The follow up album Far Out In Aradabia, continued to receive positive reviews with Jon Davis of Exposé, reporting "the band also show more independence and creativity on the release."' Meanwhile, the track Butterpriest Jam, which was only added for the re-release, divided reviewers. It was praised by some as "19 minutes of first-rate improv rock" while others such as Eric Porter of Sea of Tranquility and Jon Davis of Exposé found it boring and tedious.

The band's third album Strange Frame of Mind was called "very well" done, "technically perfectly implemented, [...] very colourful and imaginatively orchestrated and therefore all in all very varied."

Picture in a Dream was seen as evidence of the band's ongoing qualitative improvement and love for 1970s music.

Victim of Your Father's Agony continues with progressive rock, but in "their very own way." Jürgen Meurer of Betreutes Proggen also praised the album's reliably "good-humoured 70s-inspired prog" and only criticised the playing time of 38 minutes.

Syndenes Magi was praised by Thoralf Koß for Musikreviews.de as a "retro-progressive masterpiece from Norway, atmospherically moving between KING CRIMSON and PINK FLOYD".

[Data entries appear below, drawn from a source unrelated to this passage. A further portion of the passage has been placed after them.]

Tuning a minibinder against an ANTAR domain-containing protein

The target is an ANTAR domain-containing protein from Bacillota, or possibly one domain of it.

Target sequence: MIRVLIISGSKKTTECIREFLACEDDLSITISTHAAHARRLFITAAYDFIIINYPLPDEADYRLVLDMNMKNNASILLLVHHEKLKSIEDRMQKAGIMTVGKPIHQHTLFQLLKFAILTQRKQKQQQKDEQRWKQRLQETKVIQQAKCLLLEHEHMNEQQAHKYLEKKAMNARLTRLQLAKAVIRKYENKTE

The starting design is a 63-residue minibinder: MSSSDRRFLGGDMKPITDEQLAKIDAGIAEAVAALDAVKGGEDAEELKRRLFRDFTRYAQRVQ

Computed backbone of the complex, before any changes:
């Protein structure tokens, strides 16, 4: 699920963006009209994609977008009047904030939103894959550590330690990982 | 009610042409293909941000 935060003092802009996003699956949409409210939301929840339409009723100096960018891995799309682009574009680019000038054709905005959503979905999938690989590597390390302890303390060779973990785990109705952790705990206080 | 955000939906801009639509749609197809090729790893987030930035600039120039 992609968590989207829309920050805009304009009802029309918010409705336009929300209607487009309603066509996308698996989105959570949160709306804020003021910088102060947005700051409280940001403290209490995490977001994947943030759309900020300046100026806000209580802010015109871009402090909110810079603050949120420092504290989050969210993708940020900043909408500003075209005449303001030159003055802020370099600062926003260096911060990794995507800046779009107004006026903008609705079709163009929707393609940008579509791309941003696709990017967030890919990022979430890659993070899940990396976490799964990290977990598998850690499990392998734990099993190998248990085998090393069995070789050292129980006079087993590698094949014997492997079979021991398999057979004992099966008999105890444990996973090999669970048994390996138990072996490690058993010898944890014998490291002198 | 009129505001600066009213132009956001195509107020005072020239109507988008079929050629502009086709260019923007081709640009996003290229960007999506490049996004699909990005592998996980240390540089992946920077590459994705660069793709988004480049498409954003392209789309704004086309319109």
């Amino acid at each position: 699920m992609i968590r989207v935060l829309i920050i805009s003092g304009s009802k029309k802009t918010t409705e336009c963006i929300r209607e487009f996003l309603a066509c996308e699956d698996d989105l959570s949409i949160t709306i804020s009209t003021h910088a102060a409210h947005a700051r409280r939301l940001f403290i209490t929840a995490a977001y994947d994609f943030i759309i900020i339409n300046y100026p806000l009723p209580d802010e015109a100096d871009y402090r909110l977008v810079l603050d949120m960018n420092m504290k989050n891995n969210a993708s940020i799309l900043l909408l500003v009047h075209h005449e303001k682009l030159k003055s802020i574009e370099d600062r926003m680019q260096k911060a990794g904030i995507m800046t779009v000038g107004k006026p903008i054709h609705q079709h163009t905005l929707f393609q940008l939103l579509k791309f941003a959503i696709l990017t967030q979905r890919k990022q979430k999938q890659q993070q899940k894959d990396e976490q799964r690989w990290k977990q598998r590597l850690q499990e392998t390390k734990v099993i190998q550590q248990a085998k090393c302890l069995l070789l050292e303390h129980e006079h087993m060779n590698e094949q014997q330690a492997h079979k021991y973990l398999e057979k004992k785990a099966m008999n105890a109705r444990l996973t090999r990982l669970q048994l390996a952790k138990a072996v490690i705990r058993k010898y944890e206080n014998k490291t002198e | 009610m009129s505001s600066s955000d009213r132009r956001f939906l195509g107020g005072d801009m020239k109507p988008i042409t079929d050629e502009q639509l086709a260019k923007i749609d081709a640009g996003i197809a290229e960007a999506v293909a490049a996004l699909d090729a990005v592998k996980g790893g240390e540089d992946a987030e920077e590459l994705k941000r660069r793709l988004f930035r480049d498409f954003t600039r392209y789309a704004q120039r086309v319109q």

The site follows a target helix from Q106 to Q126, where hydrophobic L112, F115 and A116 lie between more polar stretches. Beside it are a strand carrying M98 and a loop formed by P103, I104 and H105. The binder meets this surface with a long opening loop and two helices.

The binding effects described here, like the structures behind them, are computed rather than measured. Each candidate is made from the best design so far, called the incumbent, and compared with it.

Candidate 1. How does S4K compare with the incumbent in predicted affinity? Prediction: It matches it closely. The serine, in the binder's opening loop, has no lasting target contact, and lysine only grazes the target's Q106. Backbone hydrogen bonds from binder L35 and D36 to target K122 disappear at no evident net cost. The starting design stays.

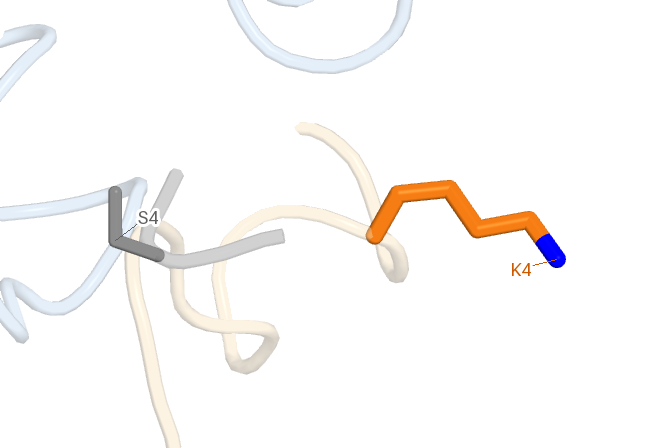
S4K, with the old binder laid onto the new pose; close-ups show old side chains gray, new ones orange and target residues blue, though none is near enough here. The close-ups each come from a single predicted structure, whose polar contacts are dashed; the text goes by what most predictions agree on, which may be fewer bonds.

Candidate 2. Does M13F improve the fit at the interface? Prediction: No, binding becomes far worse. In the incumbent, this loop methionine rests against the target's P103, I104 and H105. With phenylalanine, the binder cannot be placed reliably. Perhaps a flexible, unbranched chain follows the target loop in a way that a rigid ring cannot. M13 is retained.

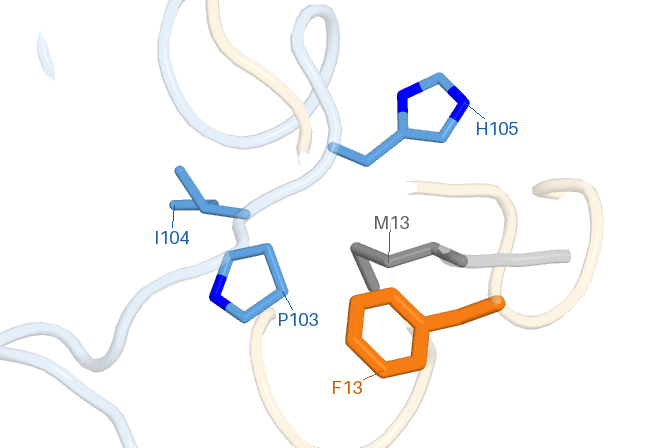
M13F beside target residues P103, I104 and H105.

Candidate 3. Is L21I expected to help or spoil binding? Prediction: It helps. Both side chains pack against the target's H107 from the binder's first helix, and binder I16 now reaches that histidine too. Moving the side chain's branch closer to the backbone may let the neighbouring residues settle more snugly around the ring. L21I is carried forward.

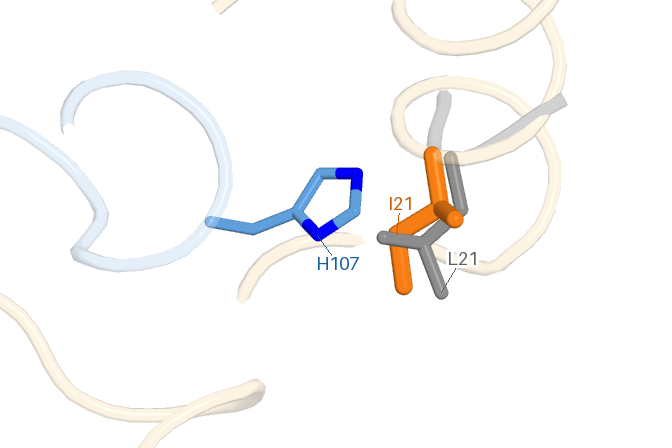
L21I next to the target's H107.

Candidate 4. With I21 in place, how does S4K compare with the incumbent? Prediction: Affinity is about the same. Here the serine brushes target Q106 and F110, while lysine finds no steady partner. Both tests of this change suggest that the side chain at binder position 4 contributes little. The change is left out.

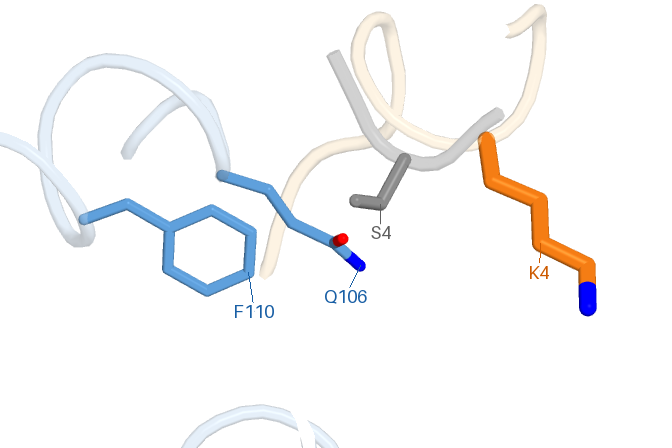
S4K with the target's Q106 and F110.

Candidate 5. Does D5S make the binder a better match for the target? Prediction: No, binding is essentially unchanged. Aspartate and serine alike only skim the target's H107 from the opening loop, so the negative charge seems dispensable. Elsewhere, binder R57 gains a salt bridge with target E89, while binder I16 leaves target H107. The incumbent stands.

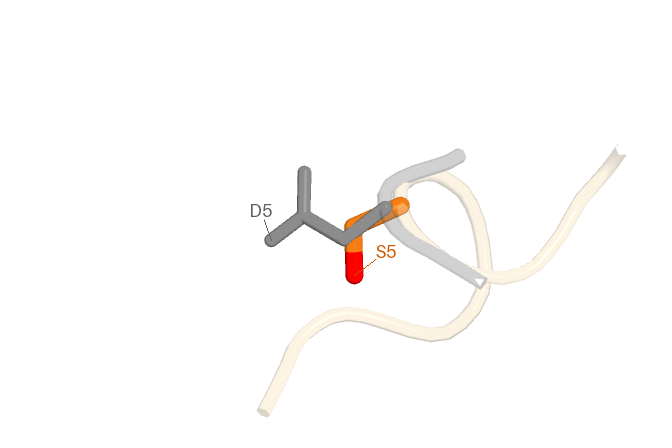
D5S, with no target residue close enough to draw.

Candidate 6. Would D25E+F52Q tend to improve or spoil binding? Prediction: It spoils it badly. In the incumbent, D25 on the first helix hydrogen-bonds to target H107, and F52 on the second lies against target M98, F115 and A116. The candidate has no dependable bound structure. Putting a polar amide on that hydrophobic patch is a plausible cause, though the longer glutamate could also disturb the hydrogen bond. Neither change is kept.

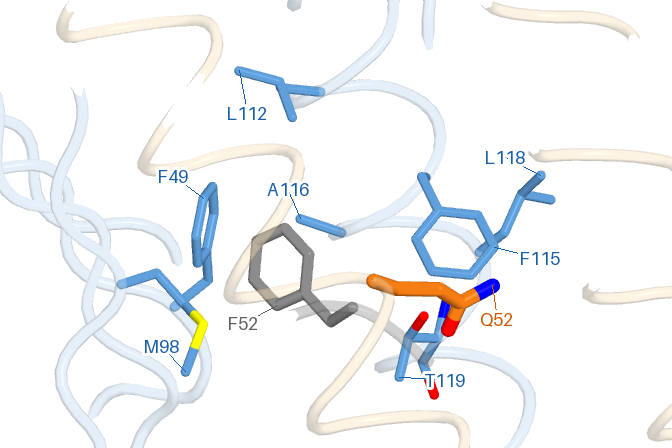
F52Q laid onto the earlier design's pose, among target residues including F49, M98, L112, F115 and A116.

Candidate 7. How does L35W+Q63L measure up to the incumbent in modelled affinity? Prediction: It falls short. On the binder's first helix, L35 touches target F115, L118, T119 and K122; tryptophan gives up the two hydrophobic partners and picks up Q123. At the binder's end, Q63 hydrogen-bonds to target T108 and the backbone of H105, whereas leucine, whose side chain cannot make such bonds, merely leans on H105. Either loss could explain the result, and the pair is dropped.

By the bands seventh album, Magic and Madness, they became a leading retro-prog band in Norway. Andreas Schiffmann declared the album "an abrasion-proof long-runner with addictive potential and a contender for the title 'Prog Record of the Year'". Other reviews were also full of praise, saying that the album was a "firework of ingenious ideas, of great songs performed with unbeatable nonchalance". Others were critical, such as by Frank Jäger of Powermetal.de, about the production being too uniform. The album was repeatedly criticised for its lack of originality.

== Discography ==
Full Length
- 2003: Progeria [mini album] (Børse Music)
- 2004: Far Out in Aradabia (Børse Music)
- 2010: Strange Frame of Mind (Pancromatic)
- 2013: Picture in a Dream (Black Widow Records)
- 2015: Victim of Your Father’s Agony (Black Widow Records)
- 2017: Syndenes Magi (Apollon Records: PROG/Børse Music)
- 2020: Madness & Magic (Karisma Records/Børse Music)
- 2023: The Magic of Sin (Karsima Records/Børse Music) [reworking of Syndenes Magi with English lyrics]
Live
- 2018: Live at Avantgarden (Apollon Records: PROG/Børse Music)
Compilations
- 2011: Progeria / Far Out in Aradabia (Pancromatic)
- 2021: I – III (Karisma Records/Børse Music)
- 2024: IV – VI (Karisma Records/Børse Music)
Singles & EPs
- 2015: Sad Without You / Italian Class / TV 3 (Crispin Glover Records)
- 2015: Prevail to Fail / Pictures in a Dream (feat. Rune Sundby, Crispin Glover Records)
- 2018: De Dødes Tjern / Step into the Fire (Apollon Records: PROG/Børse Music)
- 2022: Baklandet Café / Dyrevise (feat. Øystein Dolmen, Crispin Glover Records)

== Members ==
=== Current members ===
- Jostein Smeby – guitar, vocals (1997–2004, 2006–present)
- Eskil Nyhus – drums (2002*–2004, 2006–present)
- Stig Arve Jørgensen – keyboards, acoustic guitar, vocals (2004, 2006–present)
- Erik Paulsen – bass (2006–present)
- Alessandro Elide – percussion (2018–present)

=== Former Members ===
- Tommy Ingebrigtsen – rhythm guitar, theremin (1997–2004)
- Terje Nyhus – bass (2002*–2004)
- Magnar Krutvik – keyboards, acoustic guitar (2003–2004)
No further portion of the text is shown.